Even so, between two strokes of his paintbrush Bonden ran forward with a basket of hand-lines, and Stephen and Martin, sharing strips of a red handkerchief between them as bait, plucked the fishes from the sea. They had half-filled the basket - they had caught sight of bonitoes pursuing the mackerel and their hopes were on tiptoe when there came the dismal cry 'Man overboard!'
'Come up the sheets,' called Jack, leaping over the painted strips and on to the hammocks in their netting. Men threaded their way with the utmost speed though still with the utmost care to their appointed ropes, and within the minute there was an all-pervading roar of sails flacking and slatting as they spilt the wind - a horrible sound. Jack had his eye fixed on the man, a painter who had leaned out just too far, and saw that he was swimming: he also saw the Merlin port her helm and drop the boat from her stern davits and he rebuttoned the coat he had been about to fling off. 'Back the foretopsail,' he said, and the way came off the Surprise - an odd dead feeling aboard, after so much urgent rhythmic life.

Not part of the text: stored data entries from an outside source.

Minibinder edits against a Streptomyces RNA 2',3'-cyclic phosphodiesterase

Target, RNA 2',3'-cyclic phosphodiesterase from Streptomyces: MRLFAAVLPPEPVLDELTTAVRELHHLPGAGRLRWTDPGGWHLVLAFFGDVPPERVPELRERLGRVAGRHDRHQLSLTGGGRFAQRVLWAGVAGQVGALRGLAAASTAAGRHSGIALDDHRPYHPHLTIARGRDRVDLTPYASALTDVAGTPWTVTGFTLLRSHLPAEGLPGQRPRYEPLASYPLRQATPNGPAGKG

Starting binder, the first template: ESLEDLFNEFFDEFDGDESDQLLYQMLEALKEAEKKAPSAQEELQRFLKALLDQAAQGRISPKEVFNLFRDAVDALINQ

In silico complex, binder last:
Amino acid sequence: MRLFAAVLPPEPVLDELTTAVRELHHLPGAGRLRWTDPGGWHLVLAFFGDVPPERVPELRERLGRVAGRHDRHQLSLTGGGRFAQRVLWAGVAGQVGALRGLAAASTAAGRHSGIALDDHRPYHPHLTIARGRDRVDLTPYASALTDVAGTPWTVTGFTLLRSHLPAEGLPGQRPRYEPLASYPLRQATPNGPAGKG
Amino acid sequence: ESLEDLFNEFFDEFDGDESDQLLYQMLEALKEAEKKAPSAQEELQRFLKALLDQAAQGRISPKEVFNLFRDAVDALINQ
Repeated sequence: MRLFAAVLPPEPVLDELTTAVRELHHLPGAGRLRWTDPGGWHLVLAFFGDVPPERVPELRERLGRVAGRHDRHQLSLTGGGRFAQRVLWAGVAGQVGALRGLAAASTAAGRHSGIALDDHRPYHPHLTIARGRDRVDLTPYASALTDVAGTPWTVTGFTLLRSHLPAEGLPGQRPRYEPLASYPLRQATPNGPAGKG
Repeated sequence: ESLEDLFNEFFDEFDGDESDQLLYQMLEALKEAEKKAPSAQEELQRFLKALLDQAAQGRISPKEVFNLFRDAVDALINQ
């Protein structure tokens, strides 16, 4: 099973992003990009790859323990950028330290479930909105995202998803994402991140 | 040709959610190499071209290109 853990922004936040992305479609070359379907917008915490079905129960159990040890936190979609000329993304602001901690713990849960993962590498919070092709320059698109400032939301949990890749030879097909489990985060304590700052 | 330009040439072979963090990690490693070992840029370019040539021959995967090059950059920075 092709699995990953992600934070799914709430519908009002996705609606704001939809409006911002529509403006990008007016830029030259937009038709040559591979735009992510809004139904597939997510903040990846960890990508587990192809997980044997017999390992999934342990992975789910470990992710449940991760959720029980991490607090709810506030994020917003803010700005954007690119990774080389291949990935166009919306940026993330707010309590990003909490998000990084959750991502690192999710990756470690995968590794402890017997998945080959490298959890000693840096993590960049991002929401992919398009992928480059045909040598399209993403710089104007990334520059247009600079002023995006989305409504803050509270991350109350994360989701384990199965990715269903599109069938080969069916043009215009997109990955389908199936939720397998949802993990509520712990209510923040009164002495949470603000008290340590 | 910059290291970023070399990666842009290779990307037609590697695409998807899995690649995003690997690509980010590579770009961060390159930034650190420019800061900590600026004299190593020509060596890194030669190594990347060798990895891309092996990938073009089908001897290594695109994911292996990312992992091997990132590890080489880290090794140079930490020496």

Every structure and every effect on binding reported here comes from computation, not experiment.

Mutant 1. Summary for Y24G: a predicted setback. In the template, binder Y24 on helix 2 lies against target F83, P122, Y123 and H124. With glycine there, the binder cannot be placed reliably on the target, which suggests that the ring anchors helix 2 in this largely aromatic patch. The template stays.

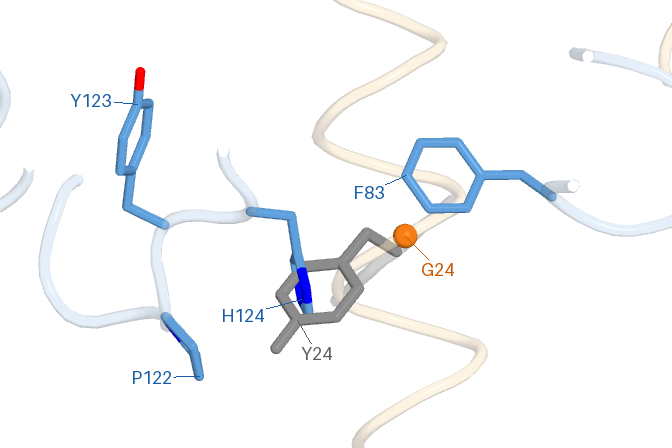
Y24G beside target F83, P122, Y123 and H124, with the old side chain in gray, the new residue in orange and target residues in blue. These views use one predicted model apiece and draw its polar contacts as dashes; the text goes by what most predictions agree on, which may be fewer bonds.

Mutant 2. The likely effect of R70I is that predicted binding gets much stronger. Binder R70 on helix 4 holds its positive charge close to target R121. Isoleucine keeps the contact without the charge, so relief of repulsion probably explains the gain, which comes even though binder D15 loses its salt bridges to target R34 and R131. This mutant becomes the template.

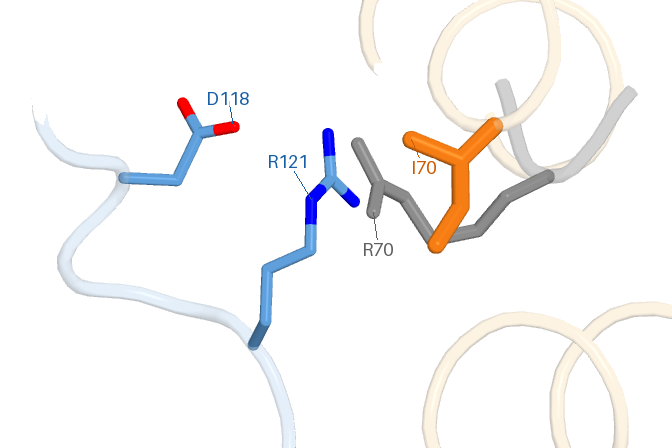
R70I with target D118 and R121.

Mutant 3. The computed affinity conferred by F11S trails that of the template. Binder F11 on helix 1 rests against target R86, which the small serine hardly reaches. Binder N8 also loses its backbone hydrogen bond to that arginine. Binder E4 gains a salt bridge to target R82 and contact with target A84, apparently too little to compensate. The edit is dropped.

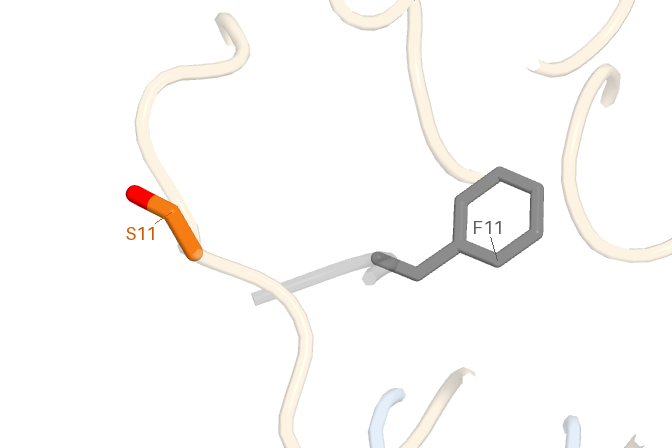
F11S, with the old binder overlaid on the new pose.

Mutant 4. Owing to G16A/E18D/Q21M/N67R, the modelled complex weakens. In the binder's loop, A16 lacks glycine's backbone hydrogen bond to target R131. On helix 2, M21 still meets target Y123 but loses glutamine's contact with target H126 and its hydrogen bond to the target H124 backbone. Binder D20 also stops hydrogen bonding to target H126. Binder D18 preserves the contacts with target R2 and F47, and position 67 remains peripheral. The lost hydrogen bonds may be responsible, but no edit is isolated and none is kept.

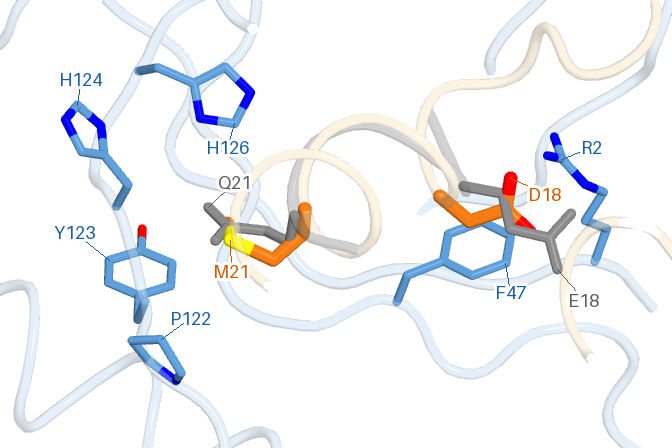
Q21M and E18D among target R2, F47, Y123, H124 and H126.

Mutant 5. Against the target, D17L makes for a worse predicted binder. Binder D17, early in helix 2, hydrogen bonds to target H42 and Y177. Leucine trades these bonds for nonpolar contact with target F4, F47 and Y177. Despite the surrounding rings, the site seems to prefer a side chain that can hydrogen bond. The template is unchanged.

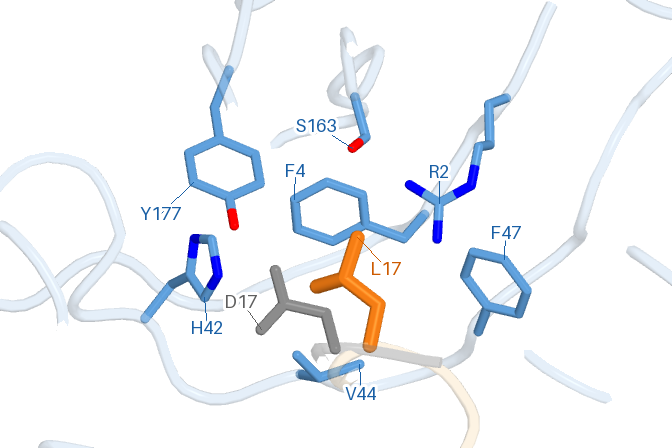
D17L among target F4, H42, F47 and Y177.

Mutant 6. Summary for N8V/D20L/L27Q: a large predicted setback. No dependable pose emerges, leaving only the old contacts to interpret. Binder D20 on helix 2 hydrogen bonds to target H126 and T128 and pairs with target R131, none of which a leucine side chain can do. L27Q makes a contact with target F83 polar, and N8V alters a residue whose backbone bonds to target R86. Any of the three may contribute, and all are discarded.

The Merlin's boat, with the rescued man aboard, caught her up, and warned by vehement cries not to touch her sides, hooked on at the stern. Pullings came up the ladder, then some bags were passed after him, and last came the sodden object of their solicitude, an elderly Surprise by the name of Plaice, Joe Plaice: he was not welcomed aboard, though he had many friends and even relations in the frigate; he was not congratulated on being alive. 'I dare say the lubber dropped his -ing brush as well," said one of his shipmates as he passed, bowed with shame. 'You had better go and shift yourself, Plaice,' said Jack coldly, 'If your improvident habits have left you any dry clothes,' and raising his voice he gave the series of orders that set the ship progressively back in motion -anything sudden might have endangered the topgallants, though it was true that the breeze already had a most unpleasant declining feel about it.